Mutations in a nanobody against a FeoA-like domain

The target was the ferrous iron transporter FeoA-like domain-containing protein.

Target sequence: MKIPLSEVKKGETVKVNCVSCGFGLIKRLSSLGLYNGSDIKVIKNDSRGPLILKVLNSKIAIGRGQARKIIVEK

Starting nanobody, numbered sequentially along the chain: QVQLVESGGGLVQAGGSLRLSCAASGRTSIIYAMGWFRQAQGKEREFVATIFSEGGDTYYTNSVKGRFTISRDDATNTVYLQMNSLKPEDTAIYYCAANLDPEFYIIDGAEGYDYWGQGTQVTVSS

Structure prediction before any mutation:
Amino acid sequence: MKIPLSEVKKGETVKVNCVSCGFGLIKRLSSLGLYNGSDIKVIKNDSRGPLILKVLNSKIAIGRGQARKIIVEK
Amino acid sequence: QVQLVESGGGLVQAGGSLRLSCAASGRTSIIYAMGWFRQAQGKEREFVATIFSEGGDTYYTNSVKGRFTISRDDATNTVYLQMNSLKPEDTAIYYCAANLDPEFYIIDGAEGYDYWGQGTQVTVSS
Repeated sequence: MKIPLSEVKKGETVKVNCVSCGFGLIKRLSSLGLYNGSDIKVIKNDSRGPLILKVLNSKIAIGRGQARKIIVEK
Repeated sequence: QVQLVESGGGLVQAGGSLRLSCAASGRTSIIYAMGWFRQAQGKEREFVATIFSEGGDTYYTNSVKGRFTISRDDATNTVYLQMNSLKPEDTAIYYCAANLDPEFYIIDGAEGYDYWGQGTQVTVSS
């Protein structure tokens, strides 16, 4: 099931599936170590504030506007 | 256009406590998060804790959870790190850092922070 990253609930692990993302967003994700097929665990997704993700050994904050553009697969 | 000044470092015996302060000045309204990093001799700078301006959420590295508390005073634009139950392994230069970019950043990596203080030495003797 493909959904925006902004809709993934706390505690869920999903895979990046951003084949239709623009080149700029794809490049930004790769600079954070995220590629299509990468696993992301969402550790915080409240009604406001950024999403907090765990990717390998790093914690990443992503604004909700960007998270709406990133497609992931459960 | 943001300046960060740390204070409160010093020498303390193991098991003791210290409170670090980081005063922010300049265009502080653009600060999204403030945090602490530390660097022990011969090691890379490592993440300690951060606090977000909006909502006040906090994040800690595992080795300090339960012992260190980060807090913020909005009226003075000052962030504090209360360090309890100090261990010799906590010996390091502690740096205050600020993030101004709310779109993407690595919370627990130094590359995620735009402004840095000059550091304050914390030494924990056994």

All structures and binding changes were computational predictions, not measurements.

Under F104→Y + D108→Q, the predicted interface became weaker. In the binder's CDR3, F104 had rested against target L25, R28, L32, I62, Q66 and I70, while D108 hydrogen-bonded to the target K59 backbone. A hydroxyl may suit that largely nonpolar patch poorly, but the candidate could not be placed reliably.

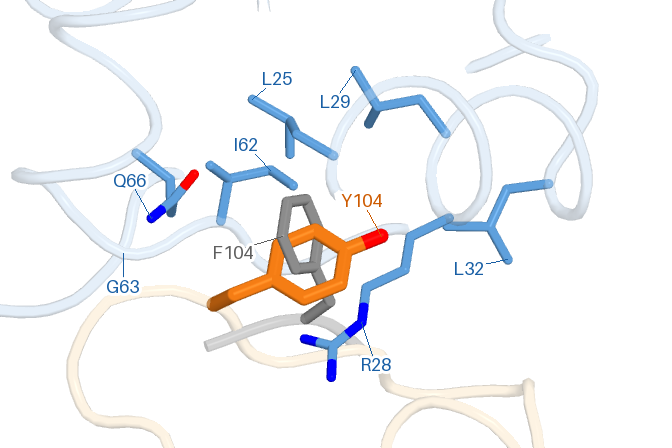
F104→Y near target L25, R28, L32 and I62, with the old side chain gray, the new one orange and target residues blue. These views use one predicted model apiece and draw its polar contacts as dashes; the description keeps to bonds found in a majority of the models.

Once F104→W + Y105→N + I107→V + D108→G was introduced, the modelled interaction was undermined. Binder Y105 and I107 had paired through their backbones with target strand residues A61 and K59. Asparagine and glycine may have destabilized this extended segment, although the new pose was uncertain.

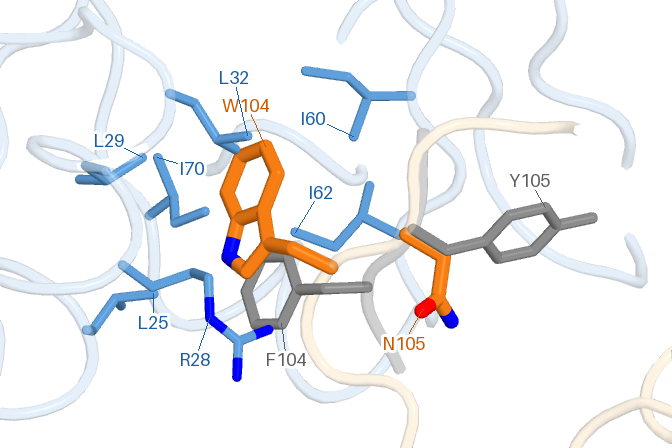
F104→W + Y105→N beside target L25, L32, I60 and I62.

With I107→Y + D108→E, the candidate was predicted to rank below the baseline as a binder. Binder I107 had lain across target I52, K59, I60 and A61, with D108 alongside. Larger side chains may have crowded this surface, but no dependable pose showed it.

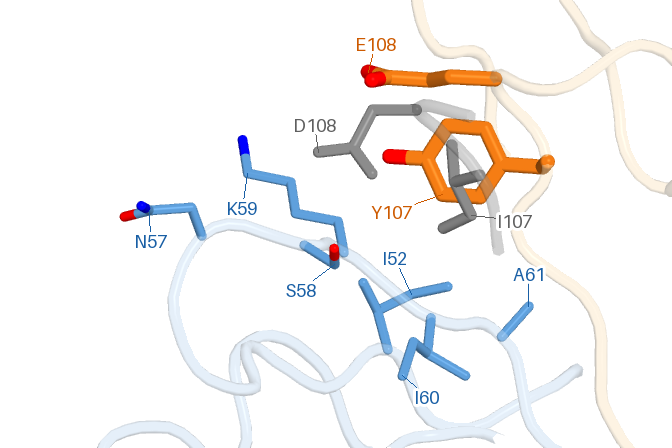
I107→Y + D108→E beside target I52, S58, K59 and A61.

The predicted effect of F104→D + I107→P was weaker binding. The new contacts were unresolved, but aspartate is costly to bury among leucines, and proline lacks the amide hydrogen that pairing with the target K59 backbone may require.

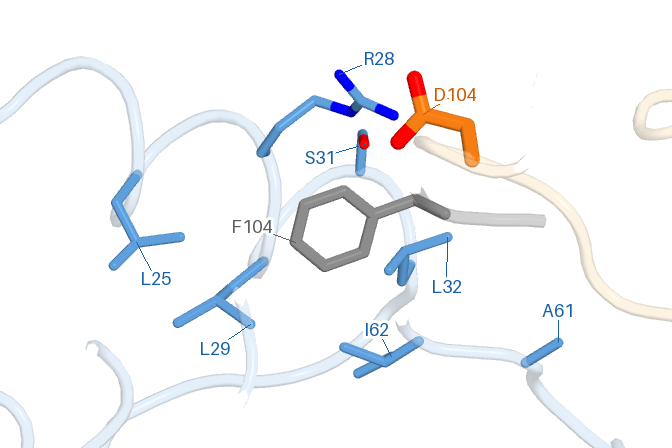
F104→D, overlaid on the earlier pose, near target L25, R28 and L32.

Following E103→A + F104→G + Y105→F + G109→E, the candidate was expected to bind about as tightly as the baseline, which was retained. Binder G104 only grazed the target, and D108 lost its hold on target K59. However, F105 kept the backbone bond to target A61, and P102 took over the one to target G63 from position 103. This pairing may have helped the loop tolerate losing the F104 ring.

#####

→ **Directions for this task**:
Search the material for "MKIPLSEVKKGETVKVNCVSCGFGLIKRLSSLGLYNGSDIKVIKNDSRGPLILKVLNSKIAIGRGQARKIIVEK" and copy each matching line.

→ **Finished task**:
Target sequence: MKIPLSEVKKGETVKVNCVSCGFGLIKRLSSLGLYNGSDIKVIKNDSRGPLILKVLNSKIAIGRGQARKIIVEK
Amino acid sequence: MKIPLSEVKKGETVKVNCVSCGFGLIKRLSSLGLYNGSDIKVIKNDSRGPLILKVLNSKIAIGRGQARKIIVEK
Repeated sequence: MKIPLSEVKKGETVKVNCVSCGFGLIKRLSSLGLYNGSDIKVIKNDSRGPLILKVLNSKIAIGRGQARKIIVEK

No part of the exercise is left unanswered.